As I made this proposal, I watched her attentively and was a little relieved to note that it appeared to cause her no alarm. But she was not enthusiastic.
“Do you think it is really necessary?” she asked. “If we call in the police, it will be in all the papers and there will be no end of fuss and scandal; and after all, he may come back tomorrow.”
“I don’t think there is any choice,” I rejoined, firmly. “The police will have to be informed sooner or later, and they ought t
o be notified at once while the events are fresh and the traces more easy to follow. It would never do for us to seem to have tried to hush the affair up.”
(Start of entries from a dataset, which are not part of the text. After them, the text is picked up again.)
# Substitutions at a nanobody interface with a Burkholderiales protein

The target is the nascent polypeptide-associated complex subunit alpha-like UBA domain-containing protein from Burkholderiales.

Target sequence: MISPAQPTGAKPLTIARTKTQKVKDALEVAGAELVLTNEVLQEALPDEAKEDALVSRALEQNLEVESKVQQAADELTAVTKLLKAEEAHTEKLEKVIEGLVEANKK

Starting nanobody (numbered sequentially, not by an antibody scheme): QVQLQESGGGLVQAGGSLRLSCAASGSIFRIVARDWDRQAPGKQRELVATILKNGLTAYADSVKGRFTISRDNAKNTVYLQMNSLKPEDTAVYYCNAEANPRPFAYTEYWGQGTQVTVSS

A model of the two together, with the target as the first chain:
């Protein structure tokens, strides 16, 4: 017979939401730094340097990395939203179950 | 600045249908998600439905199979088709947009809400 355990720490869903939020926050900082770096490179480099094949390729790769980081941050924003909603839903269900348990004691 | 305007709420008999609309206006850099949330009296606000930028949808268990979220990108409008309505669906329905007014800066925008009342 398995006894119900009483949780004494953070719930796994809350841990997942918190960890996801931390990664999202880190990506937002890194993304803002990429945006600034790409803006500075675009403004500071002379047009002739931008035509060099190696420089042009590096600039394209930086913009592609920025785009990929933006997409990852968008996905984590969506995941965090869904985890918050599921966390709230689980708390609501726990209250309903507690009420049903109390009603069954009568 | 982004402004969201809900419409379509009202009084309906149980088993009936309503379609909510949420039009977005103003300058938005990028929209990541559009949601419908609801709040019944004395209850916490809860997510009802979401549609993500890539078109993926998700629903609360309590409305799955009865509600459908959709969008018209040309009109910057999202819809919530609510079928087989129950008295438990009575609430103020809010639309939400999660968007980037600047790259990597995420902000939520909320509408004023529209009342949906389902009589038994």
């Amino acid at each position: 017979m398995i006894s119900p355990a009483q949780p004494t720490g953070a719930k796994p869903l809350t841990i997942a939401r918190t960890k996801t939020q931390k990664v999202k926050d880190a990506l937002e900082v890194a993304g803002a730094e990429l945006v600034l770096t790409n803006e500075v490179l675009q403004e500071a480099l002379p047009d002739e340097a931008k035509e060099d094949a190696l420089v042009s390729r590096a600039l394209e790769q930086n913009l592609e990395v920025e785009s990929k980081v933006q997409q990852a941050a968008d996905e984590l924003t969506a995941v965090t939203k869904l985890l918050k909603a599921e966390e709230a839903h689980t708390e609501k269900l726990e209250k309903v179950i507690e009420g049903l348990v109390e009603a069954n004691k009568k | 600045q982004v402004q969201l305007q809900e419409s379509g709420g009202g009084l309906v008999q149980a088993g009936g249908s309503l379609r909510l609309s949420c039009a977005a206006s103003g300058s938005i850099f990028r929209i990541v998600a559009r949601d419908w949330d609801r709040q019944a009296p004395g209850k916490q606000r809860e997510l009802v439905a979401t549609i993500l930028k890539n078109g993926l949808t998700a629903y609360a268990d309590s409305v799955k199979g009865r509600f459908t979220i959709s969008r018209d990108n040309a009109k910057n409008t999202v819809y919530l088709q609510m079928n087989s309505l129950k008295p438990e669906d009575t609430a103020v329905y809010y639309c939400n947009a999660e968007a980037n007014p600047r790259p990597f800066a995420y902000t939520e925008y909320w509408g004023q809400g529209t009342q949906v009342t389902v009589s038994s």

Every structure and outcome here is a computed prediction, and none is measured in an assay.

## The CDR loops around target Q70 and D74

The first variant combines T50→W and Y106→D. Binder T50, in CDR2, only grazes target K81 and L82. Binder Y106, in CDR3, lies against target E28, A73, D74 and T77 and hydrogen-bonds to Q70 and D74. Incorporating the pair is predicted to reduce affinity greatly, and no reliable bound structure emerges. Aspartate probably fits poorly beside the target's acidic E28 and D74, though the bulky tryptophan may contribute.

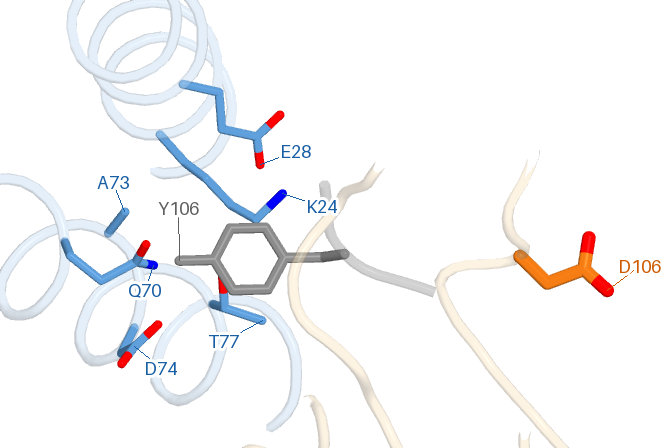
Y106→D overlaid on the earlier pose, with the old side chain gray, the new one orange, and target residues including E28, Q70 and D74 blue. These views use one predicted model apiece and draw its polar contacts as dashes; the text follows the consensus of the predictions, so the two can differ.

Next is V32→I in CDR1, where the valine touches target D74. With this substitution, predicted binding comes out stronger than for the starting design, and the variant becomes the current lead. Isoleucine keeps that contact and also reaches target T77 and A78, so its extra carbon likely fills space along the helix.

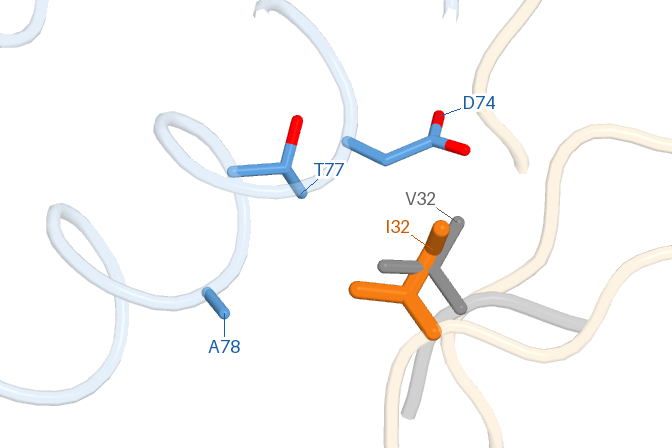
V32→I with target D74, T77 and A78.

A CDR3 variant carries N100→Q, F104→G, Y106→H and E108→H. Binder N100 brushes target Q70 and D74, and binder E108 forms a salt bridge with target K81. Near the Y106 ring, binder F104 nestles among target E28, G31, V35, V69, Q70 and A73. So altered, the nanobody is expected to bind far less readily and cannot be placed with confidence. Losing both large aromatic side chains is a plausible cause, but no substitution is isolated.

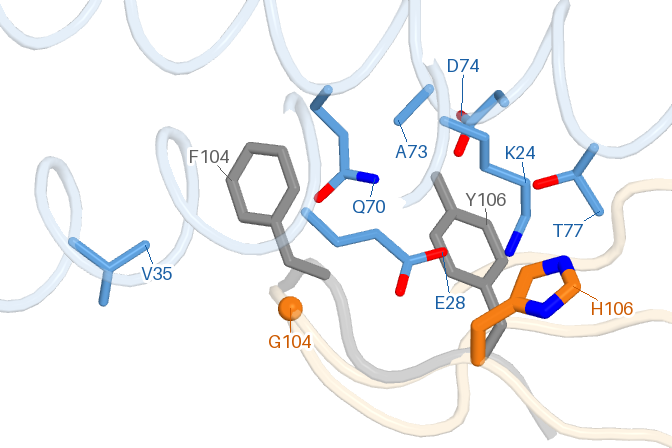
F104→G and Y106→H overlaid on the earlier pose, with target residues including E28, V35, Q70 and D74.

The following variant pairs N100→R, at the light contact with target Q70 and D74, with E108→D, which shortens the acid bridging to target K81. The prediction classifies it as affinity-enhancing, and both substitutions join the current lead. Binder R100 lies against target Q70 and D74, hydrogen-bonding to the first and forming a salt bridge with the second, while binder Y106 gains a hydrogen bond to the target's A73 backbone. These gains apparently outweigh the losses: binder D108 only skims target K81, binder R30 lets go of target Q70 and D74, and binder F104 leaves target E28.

That last remark settled her. She agreed that perhaps the police had better be informed of the disappearance, and to my great satisfaction, she asked me to make the communication.
“I don’t feel equal to it,” said she, “and as you have acted as police surgeon and know the officers, it will be easier for you. Hadn’t you better have the latch-key in case they want to look over the house?”
“But won’t you want it yourself?” I asked.
“No,” she replied. “Miss Hughes has invited me to stay with her for the present. Besides, I have a spare key and I brought it away with me; and of course, if Peter should come back, he has his own key.”
With this she handed me the latch-key and when I had pocketed it I took my leave and set forth at a swinging pace for home, hoping that I should find no messages awaiting me and that a substantial meal would be ready for instant production. I was very well pleased with the way in which the interview had gone off and congratulated myself on having kept my own counsel. For now I need not appear in the investigation at all. The police would, of course, examine the studio, and the discoveries that they would make, on my prompting, could be credited to them.
When I let myself in, I cast an anxious glance at the message slate and breathed a benediction on the blank surface that it presented. And as a savoury aroma ascending from the basement told me that all was well there, too, I skipped off to the bathroom, there to wash and brush joyfully and reflect on the delight of being really hungry—under suitable conditions.